Diese neue indische Patentrecht stellt somit eine Modelllösung für viele Staaten dar, die Patente gewähren, aber den generischen Wettbewerb fördern wollen. Das aus dem Jahre 1970 stammende indische Patentrecht sah keine pharmazeutischen Patente vor und so war es indischen Unternehmen möglich, Original-Medikamente als Generika herzustellen. Dies ist besonders wichtig für die Versorgung mit unentbehrlichen Medikamenten in ärmeren Ländern. Dieses Patentrecht wurde allerdings am 23. März 2005 dahingehend geändert, dass nun Produktpatente auf Medikamente erteilt werden können. Indien musste diese Änderungen zum 1. Januar 2005 vornehmen, um seinen Verpflichtungen gegenüber der Welthandelsorganisation (WTO) nachzukommen.

Kernpunkte: 
Die Patentierbarkeit wurde eingeschränkt, um so genanntes "ever-greening" und die Gewährung von unhaltbaren und fragwürdigen Patenten zu verhindern. So können nun Patente auf neue Anwendungsmöglichkeiten von bereits bekannten Medikamenten verweigert werden.
Die so genannte "pre-grant Opposition": Öffentlichen Akteuren ist es möglich, die Gewährung eines Patentes durch das indische Patentamt anzufechten, sobald der entsprechende Antrag gestellt wurde.
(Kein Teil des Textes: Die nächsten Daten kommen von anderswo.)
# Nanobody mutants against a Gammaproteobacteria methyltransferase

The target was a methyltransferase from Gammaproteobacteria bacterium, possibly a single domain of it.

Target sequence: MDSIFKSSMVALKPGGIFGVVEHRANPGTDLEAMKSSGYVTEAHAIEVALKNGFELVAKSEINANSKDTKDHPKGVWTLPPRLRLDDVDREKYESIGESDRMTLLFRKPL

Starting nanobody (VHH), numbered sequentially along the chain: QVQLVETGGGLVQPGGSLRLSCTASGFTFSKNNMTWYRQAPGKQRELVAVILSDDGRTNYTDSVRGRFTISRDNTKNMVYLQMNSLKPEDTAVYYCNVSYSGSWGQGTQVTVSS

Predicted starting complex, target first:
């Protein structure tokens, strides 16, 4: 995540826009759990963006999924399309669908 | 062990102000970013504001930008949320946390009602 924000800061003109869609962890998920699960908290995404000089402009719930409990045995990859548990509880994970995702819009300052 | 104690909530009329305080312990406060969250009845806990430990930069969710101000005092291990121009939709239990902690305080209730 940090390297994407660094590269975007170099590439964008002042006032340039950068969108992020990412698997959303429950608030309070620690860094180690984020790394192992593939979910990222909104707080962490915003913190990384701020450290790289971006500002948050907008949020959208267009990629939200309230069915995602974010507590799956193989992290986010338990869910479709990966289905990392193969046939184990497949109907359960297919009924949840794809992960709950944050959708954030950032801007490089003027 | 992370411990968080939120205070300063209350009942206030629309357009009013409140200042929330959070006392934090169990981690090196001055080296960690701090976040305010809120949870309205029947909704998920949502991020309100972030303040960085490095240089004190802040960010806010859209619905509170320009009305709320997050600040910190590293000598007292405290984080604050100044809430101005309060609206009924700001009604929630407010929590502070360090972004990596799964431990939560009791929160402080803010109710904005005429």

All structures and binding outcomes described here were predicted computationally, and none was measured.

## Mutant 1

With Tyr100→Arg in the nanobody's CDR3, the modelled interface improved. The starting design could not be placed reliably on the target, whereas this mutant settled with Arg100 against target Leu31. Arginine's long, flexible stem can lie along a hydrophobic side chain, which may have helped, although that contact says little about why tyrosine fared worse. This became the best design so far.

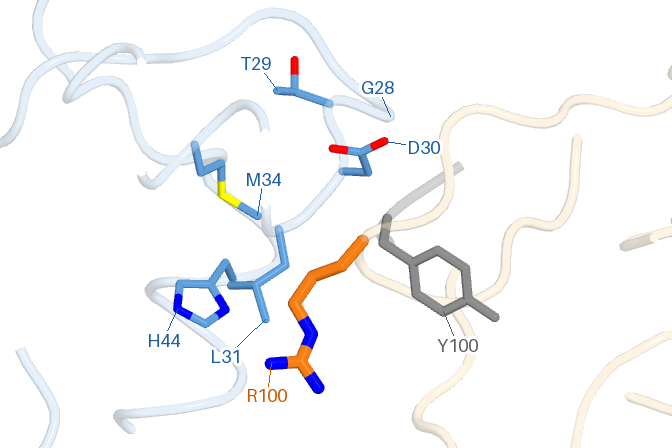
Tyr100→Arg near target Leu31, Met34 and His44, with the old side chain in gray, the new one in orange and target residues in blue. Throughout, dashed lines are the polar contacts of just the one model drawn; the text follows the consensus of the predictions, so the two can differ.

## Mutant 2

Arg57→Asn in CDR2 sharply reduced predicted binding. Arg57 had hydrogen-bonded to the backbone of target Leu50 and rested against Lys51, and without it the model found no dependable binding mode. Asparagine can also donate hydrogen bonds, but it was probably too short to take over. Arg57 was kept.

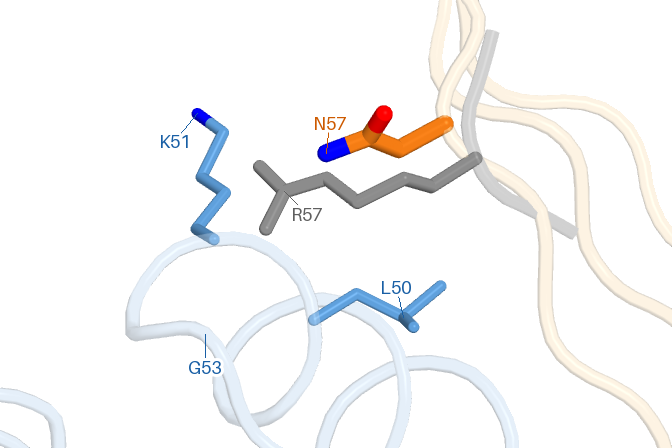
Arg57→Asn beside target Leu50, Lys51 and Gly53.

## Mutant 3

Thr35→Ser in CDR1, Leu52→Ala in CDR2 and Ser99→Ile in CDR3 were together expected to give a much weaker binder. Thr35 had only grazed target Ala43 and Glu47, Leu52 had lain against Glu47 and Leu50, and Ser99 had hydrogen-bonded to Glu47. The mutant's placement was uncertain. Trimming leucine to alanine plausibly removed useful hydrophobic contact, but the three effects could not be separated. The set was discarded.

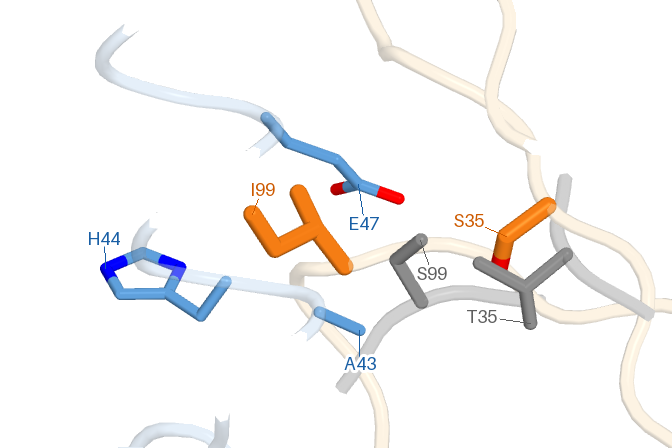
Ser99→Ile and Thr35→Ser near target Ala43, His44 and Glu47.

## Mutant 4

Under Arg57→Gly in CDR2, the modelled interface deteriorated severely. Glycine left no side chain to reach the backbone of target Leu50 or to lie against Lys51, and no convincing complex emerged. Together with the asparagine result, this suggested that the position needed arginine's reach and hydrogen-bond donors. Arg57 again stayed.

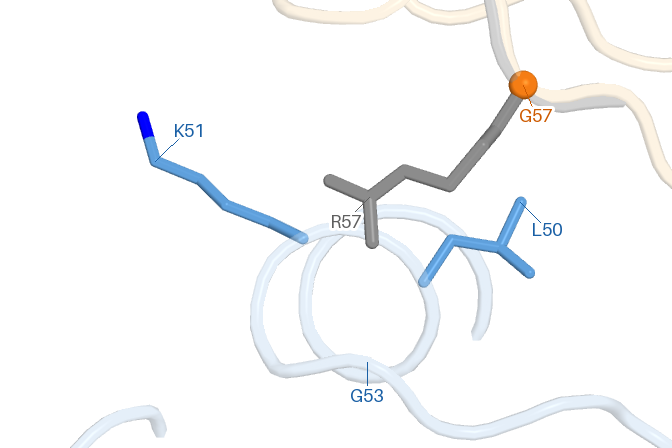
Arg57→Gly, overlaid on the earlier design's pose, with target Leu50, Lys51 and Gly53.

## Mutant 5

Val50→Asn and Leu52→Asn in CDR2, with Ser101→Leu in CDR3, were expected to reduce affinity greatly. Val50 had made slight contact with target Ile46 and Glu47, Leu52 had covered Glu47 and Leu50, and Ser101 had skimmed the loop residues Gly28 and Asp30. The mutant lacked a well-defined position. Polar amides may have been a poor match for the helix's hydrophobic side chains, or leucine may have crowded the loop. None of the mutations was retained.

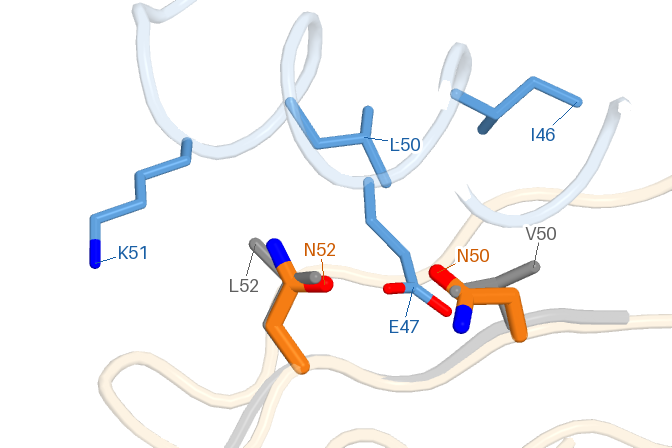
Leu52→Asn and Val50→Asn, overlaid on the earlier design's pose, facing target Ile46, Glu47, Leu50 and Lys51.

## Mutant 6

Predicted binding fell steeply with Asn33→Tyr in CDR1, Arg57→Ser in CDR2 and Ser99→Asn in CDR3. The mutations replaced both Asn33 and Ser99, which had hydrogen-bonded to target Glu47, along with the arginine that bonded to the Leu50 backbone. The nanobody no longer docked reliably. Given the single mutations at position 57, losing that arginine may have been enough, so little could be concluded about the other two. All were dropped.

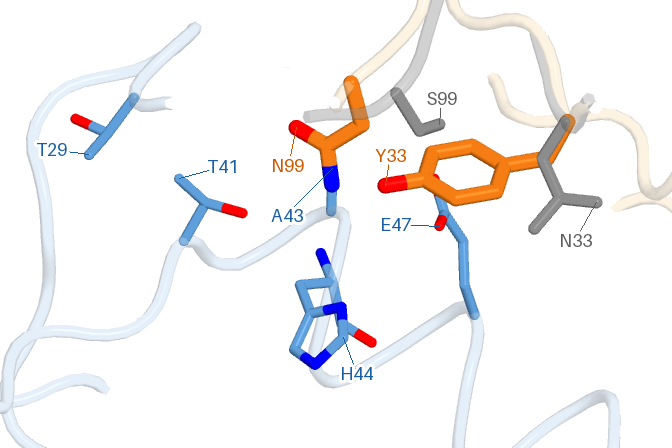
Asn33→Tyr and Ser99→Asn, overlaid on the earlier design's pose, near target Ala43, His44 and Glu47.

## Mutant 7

Auch der Export von Medikamenten, die unter einer Zwangslizenz produziert wurden, ist nach Benachrichtigung durch den importierenden Staat möglich. Das indische Recht sieht nun nicht mehr vor, dass der importierende Staat eine entsprechende Zwangslizenz verhängen muss. Dies ist vor allem dann wichtig, wenn kein Patent auf das entsprechende Produkt in diesem Staat existiert oder wenn es sich bei dem importierenden Staat um ein am wenigsten entwickeltes Land handelt, das keine Patente gewähren muss.